One of the areas for opportunities to advance care is the frequency of hemodialysis. Standard thrice-weekly hemodialysis represents the dominant cadence of current dialysis delivery throughout the world. The vast majority of patients receiving in-center dialysis are treated three times per week, resulting in a pattern of long interdialytic intervals (LIDIs) of 72 hours without dialysis each week. This traditional pattern predestines a long interdialytic interval (LIDI) every week for patients receiving in-center hemodialysis.
What are the risks to patients without residual kidney function that can be attributed to the LIDI? Two-thirds of patients have demonstrated cardiac rhythm disturbances following a missed treatment or the LIDI. In a large study in 2011, the investigators found that the first hemodialysis treatment after the LIDI is associated with increased cardiovascular-related hospital admissions and elevated death rates.2 They concluded that “the long interdialytic interval is a time of heightened risk among hemodialysis patients.” A Dialysis Outcomes and Practice Pattern Study suggests the dialysis treatment schedule affects day-of-week mortality.3 In data from the United States, Japan, and Europe, in-center prevalent hemodialysis patients treated on Monday, Wednesday, and Friday have a higher risk of death on Mondays, and patients treated on Tuesday, Thursday, and Saturday have a higher risk of death on Tuesdays (Figure 1).
FIGURE 1 | In-center hemodialysis treatment schedule and mortality risk
These findings highlight the serious risks associated with the LIDI. Complications associated with the LIDI also include exacerbation of volume accumulation and cardiac re-modeling.4 In addition, the first hemodialysis treatment following the LIDI is more likely to require a higher ultrafiltration rate. Higher ultrafiltration rates during hemodialysis have received significant attention as the understanding of the deleterious consequences, including myocardial stunning, have advanced.
As kidney care evolves to become more personalized and precise for every person, cardiovascular health and prevention of chronic volume overload and the associated long-term complications must be addressed.
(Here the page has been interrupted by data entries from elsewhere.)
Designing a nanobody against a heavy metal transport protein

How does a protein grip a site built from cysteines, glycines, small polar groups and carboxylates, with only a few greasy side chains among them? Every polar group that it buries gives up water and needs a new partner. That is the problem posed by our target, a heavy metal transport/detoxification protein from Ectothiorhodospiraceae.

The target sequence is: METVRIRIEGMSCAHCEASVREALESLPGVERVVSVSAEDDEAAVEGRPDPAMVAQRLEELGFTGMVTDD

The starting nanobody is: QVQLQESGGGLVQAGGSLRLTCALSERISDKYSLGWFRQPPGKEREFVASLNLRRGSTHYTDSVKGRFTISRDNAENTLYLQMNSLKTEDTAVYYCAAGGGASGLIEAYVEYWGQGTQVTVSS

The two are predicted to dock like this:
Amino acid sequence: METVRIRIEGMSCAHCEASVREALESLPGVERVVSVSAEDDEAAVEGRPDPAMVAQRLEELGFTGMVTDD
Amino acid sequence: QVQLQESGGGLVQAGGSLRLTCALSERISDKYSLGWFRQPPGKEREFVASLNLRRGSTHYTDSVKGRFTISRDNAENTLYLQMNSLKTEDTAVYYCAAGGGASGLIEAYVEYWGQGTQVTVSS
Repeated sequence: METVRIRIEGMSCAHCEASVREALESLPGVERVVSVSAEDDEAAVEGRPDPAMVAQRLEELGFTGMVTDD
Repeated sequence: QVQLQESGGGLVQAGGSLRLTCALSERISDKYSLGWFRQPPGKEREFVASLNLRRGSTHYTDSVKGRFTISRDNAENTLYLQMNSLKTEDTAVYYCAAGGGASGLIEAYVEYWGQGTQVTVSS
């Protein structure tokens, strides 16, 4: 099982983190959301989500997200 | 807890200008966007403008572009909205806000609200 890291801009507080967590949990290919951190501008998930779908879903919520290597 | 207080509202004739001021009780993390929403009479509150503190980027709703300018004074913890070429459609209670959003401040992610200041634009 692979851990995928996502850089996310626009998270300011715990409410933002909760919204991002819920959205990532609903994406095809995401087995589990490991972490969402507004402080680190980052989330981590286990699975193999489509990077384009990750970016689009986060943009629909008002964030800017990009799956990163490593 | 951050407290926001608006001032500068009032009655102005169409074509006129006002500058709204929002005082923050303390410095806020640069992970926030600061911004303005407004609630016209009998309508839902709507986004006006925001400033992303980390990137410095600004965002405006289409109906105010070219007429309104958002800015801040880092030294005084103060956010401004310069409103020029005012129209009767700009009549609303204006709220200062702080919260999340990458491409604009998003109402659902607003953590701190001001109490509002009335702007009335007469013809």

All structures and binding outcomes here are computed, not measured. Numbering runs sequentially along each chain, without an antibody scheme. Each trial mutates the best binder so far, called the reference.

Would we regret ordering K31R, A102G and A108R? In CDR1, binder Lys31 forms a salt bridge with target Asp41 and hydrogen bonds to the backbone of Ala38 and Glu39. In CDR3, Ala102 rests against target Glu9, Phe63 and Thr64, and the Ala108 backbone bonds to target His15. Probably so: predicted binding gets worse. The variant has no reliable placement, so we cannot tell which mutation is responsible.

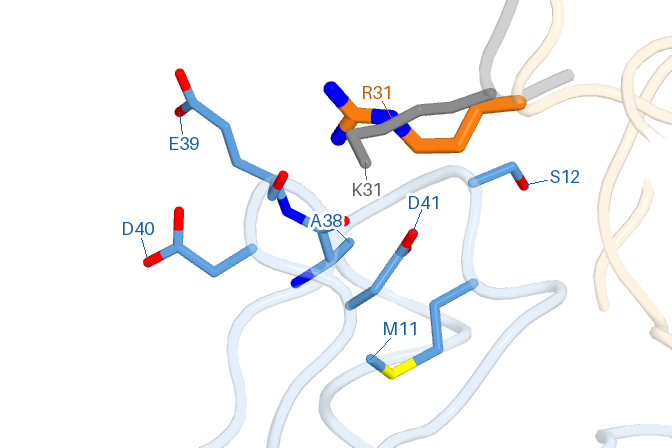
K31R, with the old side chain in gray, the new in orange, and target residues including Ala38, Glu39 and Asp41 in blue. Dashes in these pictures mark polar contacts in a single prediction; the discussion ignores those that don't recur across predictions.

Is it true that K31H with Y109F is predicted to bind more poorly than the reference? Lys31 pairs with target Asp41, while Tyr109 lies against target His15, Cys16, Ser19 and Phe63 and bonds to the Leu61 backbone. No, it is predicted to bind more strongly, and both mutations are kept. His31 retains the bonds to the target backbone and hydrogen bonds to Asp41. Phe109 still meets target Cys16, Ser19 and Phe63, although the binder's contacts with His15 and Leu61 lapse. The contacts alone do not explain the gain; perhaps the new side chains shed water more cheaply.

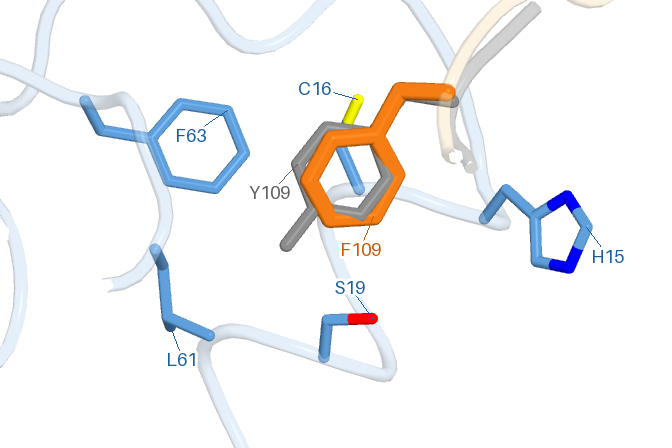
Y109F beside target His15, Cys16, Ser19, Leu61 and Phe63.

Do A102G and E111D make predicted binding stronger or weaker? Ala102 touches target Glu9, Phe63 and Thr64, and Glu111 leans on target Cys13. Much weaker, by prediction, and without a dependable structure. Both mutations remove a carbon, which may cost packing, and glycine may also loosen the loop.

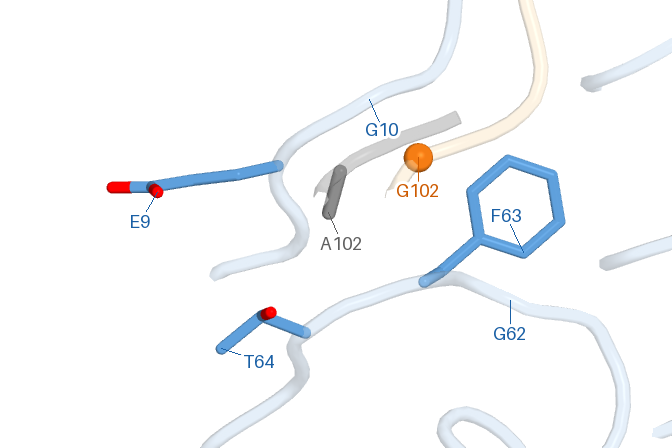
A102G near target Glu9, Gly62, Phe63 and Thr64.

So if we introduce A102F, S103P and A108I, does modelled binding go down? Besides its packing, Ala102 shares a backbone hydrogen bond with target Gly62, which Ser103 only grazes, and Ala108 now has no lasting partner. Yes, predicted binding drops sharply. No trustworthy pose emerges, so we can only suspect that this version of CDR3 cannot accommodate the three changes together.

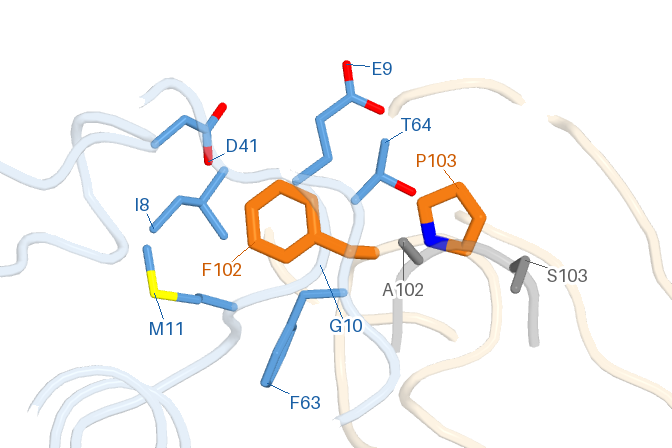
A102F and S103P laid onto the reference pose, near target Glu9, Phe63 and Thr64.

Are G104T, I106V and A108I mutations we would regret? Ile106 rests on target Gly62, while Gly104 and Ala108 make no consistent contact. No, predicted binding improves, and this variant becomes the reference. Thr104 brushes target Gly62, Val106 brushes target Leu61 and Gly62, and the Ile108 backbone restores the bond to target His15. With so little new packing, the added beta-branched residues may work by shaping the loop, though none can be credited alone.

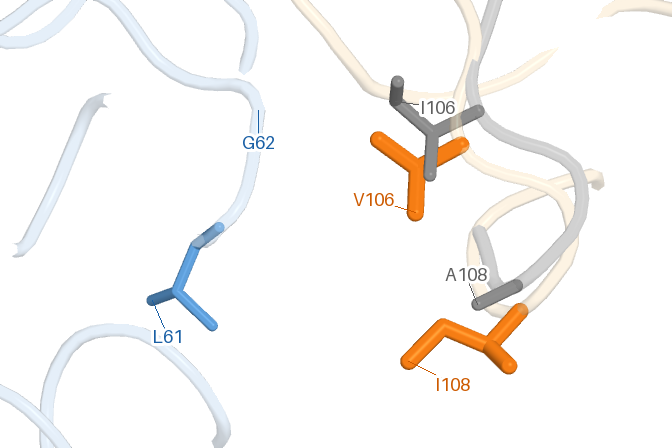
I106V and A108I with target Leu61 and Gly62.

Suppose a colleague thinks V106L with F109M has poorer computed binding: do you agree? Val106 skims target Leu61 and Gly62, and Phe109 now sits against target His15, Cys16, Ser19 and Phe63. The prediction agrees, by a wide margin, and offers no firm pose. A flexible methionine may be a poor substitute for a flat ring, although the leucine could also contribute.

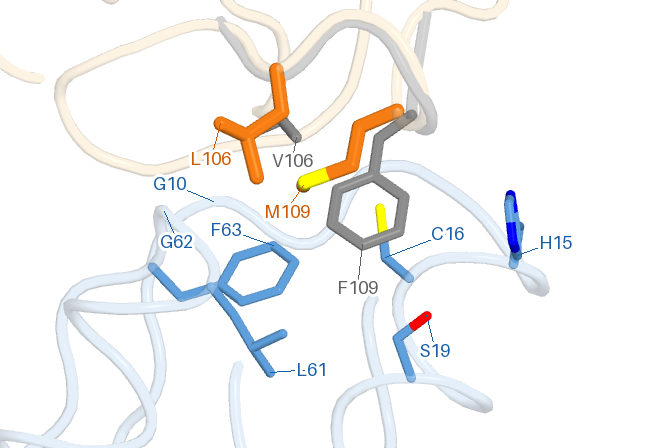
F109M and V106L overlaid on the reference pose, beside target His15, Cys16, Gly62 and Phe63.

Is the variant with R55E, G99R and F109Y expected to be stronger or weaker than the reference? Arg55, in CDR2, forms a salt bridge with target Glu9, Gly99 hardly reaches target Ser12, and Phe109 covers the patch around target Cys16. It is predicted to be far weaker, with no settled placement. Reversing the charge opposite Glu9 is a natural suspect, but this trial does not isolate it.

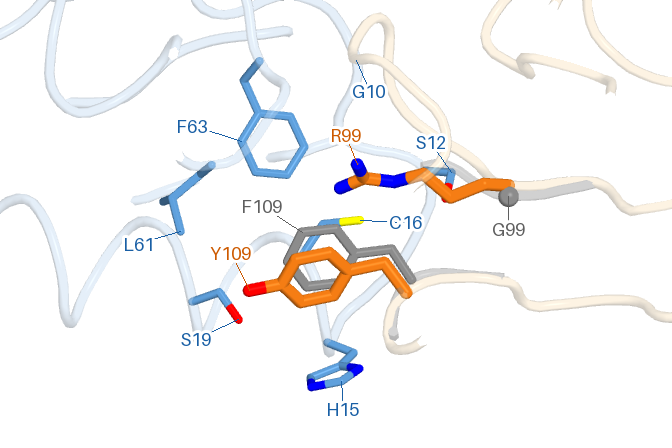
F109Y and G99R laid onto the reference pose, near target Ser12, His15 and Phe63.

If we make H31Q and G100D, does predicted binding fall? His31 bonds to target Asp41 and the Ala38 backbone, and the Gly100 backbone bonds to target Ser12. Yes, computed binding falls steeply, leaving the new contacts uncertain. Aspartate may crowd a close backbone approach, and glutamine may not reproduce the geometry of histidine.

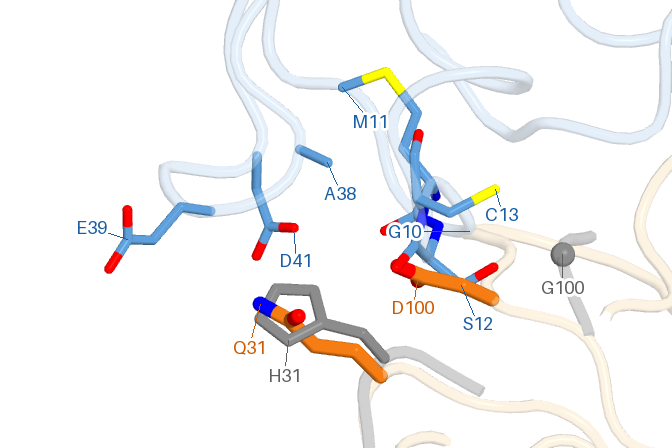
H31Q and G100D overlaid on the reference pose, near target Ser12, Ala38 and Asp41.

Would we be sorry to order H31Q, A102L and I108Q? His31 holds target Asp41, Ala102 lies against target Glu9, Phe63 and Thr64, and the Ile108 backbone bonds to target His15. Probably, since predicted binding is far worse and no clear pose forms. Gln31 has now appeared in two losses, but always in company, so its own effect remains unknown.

The field must advance to provide a treatment frequency that aligns with physiologic needs. Instead of focusing on treatment of cardiac complications, it is necessary to proactively prevent or slow the progression of cardiac disease and focus on cardiovascular health. It must be considered whether both active monitoring for rhythm disturbances and understanding the nervous system’s input into arrythmias need consideration.
Examining how best to personalize the hemodialysis treatment frequency for each person’s physiologic needs — with the prescription informed by residual kidney function, blood pressure control, and cardiovascular treatment goals — is critical. Such an endeavor will require the collaboration of stakeholders across the entire healthcare delivery system, from patients to providers to payors and policy makers, and has the potential to make a lasting impact on advanced kidney disease care worldwide.